Turns out our results were better than the papers we compared to, both in time and precision.
I am not that familiar with ml, but can't you just ignore those faulty weights?
With MCMC, depending on application, it seems risky to just toss out the NaN/inf results. I'd guess these numerical issues are more likely to occur in certain regions of the state space you're sampling from, so your resulting sample could end up a bit biased. In some cases the bias may be small or otherwise unimportant, so the speed-up and simpler code of filtering NaN/inf results is worth it, but in other cases (like when the MCMC samples feed into some chain of downstream computations) the bias may have sneaky insidious effects.
I didn't think deeply about this back then since my parameter estimates where close/better than the literature I compared to, but now I'm interested in checking the distribution of those NaN/inf. If I recall correctly they were uniformly distributed throughout an adaptive phase.
When people talk about AI taking over the world, a funny image pops up in my head where a robot is trying to enter a frying pan. When you ask it why it's doing that, it says "because I feel like [NaN, NaN, 2.45e24, NaN]", which is a perfectly valid reason.
I'm not at all caught up with the this side of ML but my first instinct is that faulty weights would lead to interpretability issues. The numbers represented by NaN/Inf vastly outnumber the ones within precision range, so interpreting them is much more of a guess.

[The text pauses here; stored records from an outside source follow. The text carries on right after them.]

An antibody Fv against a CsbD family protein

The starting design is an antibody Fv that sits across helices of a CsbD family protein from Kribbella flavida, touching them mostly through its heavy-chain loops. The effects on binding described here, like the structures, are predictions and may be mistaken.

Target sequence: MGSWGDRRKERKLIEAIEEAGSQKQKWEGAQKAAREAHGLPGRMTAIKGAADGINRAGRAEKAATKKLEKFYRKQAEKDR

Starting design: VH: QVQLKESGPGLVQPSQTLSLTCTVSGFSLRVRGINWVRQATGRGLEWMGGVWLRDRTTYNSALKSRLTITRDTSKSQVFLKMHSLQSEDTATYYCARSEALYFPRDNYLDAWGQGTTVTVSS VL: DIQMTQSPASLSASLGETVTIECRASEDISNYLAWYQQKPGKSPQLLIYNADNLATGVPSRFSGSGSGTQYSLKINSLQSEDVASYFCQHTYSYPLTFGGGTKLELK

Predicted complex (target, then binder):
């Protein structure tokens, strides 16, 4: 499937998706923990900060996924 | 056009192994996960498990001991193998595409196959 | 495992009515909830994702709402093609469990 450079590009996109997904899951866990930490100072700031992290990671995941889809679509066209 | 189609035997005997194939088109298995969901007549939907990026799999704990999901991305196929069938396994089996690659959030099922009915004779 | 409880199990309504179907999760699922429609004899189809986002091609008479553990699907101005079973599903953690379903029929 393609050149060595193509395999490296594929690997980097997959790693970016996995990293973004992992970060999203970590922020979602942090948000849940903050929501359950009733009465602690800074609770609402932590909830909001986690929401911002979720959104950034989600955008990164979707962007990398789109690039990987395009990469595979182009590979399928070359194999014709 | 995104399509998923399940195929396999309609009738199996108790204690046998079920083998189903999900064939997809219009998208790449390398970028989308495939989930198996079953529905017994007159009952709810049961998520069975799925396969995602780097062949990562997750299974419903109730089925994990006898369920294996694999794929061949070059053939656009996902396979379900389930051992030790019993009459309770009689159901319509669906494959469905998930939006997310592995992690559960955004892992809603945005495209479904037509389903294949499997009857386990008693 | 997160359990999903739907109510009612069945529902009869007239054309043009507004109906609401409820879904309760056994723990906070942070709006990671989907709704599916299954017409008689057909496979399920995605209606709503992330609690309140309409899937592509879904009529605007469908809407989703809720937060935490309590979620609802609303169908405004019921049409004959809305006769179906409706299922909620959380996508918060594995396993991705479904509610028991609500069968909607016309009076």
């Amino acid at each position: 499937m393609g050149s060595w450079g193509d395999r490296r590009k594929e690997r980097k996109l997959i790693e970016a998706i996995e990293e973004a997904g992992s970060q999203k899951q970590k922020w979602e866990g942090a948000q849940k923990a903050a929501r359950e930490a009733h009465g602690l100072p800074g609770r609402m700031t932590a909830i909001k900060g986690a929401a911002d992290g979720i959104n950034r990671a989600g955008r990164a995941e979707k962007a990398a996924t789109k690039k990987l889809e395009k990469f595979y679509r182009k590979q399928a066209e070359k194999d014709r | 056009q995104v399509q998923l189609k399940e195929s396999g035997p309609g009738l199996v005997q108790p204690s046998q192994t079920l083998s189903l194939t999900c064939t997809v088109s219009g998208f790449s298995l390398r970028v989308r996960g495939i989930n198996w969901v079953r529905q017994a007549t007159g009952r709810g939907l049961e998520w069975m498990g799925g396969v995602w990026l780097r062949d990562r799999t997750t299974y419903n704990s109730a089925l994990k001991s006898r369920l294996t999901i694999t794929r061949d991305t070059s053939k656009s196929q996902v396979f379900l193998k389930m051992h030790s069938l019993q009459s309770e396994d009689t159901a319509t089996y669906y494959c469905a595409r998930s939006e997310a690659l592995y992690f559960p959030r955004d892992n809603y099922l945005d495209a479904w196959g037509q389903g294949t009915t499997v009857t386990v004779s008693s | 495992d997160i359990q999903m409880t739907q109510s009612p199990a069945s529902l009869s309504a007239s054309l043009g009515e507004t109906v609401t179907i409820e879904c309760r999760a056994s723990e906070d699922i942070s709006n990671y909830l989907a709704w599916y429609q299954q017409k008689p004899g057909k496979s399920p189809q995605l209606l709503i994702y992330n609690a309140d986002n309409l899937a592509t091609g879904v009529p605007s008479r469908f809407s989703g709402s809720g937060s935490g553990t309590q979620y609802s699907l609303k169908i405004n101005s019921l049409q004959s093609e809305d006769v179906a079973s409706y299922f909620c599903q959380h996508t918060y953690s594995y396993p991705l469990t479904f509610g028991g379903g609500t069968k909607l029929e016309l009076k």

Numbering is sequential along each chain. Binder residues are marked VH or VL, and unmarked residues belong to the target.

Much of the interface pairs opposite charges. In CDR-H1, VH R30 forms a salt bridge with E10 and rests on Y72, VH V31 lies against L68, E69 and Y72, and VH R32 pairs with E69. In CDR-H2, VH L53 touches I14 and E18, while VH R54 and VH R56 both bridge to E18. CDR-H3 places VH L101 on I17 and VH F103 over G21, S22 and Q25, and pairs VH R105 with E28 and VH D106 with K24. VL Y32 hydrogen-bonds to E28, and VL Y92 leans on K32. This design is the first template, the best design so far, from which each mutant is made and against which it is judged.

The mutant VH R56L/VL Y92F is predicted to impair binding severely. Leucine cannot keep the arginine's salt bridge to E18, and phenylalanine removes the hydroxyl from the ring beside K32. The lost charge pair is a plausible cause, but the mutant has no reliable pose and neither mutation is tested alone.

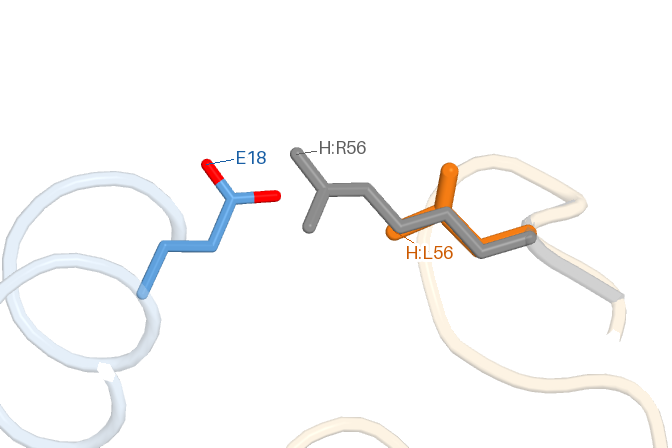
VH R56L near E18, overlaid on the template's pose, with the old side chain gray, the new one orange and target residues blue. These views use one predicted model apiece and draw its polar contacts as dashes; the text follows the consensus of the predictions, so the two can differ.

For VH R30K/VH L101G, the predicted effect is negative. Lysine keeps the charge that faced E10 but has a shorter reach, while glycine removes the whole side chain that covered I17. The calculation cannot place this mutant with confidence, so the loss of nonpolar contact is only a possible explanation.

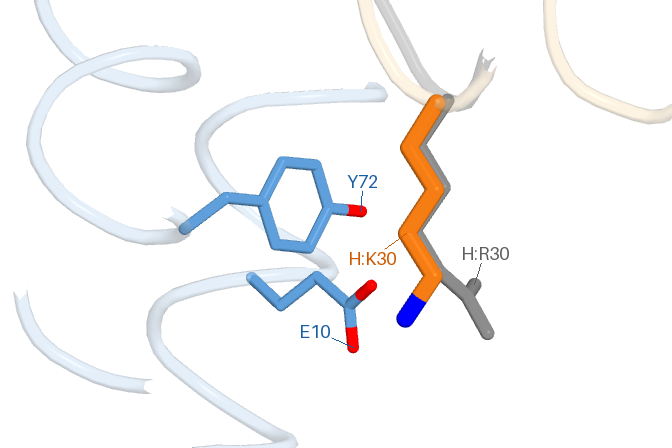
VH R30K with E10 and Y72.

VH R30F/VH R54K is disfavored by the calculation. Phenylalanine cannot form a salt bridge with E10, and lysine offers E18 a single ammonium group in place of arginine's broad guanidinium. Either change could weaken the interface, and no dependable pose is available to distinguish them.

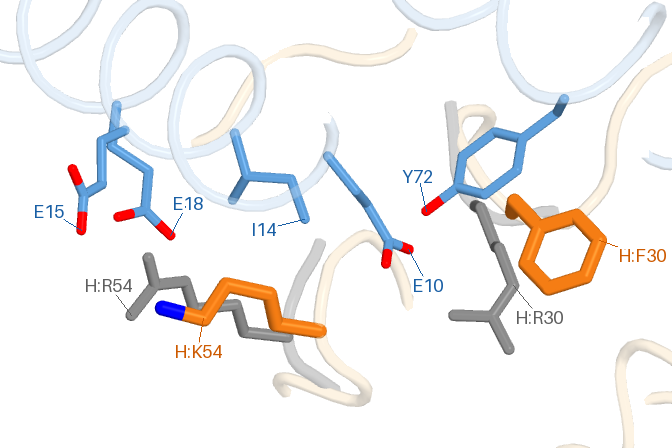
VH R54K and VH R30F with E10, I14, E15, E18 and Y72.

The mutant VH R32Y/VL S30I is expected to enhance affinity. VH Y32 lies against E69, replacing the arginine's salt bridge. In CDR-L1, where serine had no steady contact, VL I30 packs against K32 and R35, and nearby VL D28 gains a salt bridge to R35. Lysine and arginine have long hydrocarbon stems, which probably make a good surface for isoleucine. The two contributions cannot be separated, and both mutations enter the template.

"A considerable group of numerical analysts still believes in the folk “theorem” that fast MM is always numerical unstable, but in actual tests loss of accuracy in fast MM algorithms was limited, and formal proofs of quite reasonable numerical stability of all known fast MM algorithms is available (see [23], [90], [91], [62], and [61])." https://arxiv.org/abs/1804.04102
To add to this comment (from someone who used to engineer proteins, and long ago DFT as well): DFT is only really decent at ground state predictions, computational chemists often have to resort to even more expensive methods to capture "chemistry", i.e. correlated electron-pair physics and higher-state details. Simulating catalysis is extremely challenging!